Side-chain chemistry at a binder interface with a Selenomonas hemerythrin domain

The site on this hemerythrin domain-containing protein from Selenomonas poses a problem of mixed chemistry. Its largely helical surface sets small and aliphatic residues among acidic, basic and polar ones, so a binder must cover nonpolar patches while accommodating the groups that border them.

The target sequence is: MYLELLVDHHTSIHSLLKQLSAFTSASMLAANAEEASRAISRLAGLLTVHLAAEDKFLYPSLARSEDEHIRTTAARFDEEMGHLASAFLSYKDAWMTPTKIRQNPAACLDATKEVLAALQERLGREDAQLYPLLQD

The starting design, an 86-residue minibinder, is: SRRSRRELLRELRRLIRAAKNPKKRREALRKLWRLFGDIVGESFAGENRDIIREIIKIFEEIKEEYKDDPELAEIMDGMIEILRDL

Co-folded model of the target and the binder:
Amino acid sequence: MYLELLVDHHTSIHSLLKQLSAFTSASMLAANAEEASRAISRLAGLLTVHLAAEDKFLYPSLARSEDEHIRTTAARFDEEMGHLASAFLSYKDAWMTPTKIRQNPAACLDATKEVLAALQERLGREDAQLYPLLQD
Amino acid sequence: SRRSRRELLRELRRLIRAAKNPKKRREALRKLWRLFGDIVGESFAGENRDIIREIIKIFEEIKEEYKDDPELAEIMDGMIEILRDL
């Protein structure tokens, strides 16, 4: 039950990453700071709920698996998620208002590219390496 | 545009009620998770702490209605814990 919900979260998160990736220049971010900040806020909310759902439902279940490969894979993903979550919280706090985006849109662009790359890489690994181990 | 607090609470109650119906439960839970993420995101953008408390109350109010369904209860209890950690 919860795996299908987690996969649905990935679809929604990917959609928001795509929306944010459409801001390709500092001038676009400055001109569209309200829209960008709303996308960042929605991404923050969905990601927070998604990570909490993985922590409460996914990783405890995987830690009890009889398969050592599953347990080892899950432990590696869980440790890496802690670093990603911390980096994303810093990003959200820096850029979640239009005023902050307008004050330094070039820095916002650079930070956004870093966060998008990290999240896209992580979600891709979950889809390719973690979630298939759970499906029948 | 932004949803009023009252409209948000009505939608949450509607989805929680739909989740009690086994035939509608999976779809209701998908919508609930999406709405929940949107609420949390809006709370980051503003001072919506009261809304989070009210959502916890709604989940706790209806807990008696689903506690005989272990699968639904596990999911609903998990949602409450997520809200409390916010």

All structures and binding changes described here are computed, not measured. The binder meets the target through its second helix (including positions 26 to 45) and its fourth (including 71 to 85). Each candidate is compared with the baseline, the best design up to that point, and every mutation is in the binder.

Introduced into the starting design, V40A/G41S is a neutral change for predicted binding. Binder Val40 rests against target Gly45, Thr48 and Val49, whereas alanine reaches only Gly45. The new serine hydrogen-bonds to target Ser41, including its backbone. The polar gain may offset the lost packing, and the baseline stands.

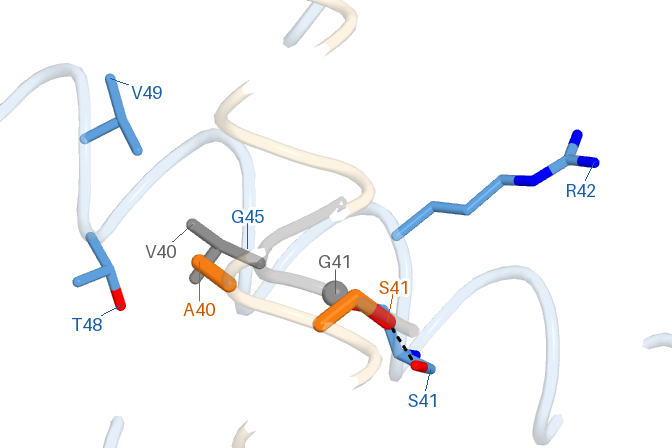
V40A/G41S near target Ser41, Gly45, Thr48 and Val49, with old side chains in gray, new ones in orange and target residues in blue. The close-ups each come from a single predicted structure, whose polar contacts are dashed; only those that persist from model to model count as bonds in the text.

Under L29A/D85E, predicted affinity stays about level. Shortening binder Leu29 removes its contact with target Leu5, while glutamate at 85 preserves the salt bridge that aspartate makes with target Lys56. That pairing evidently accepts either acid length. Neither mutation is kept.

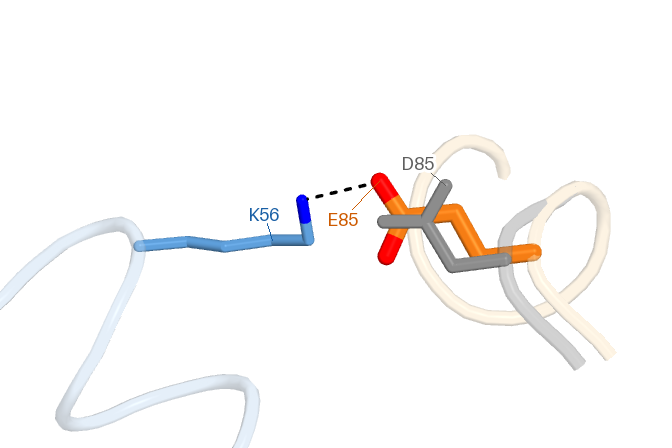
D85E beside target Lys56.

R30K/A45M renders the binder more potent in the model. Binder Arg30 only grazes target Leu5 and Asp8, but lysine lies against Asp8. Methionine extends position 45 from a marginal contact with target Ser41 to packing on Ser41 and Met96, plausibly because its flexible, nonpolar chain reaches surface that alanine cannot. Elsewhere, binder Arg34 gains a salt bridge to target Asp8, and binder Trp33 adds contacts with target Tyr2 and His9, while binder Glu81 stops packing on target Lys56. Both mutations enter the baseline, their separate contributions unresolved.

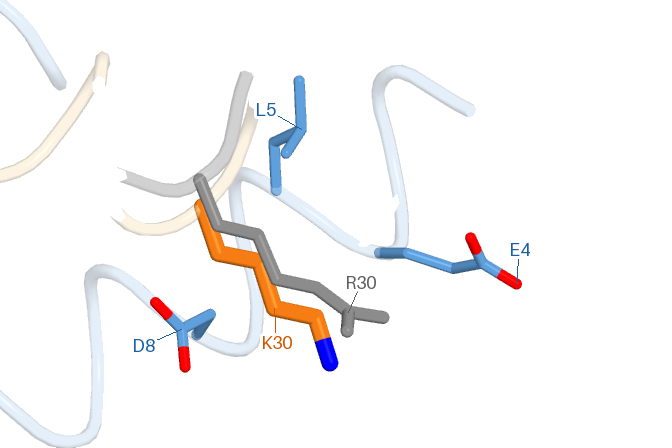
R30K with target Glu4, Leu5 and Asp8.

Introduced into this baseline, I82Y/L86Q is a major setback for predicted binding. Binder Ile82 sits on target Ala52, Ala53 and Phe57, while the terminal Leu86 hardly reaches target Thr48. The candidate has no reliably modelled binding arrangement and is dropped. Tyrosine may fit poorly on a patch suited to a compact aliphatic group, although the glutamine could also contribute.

### Task to carry out
For an answer, give a copy of every line in the listing that holds the word "reaches".

### Answer below
Introduced into the starting design, V40A/G41S is a neutral change for predicted binding. Binder Val40 rests against target Gly45, Thr48 and Val49, whereas alanine reaches only Gly45. The new serine hydrogen-bonds to target Ser41, including its backbone. The polar gain may offset the lost packing, and the baseline stands.
R30K/A45M renders the binder more potent in the model. Binder Arg30 only grazes target Leu5 and Asp8, but lysine lies against Asp8. Methionine extends position 45 from a marginal contact with target Ser41 to packing on Ser41 and Met96, plausibly because its flexible, nonpolar chain reaches surface that alanine cannot. Elsewhere, binder Arg34 gains a salt bridge to target Asp8, and binder Trp33 adds contacts with target Tyr2 and His9, while binder Glu81 stops packing on target Lys56. Both mutations enter the baseline, their separate contributions unresolved.
Introduced into this baseline, I82Y/L86Q is a major setback for predicted binding. Binder Ile82 sits on target Ala52, Ala53 and Phe57, while the terminal Leu86 hardly reaches target Thr48. The candidate has no reliably modelled binding arrangement and is dropped. Tyrosine may fit poorly on a patch suited to a compact aliphatic group, although the glutamine could also contribute.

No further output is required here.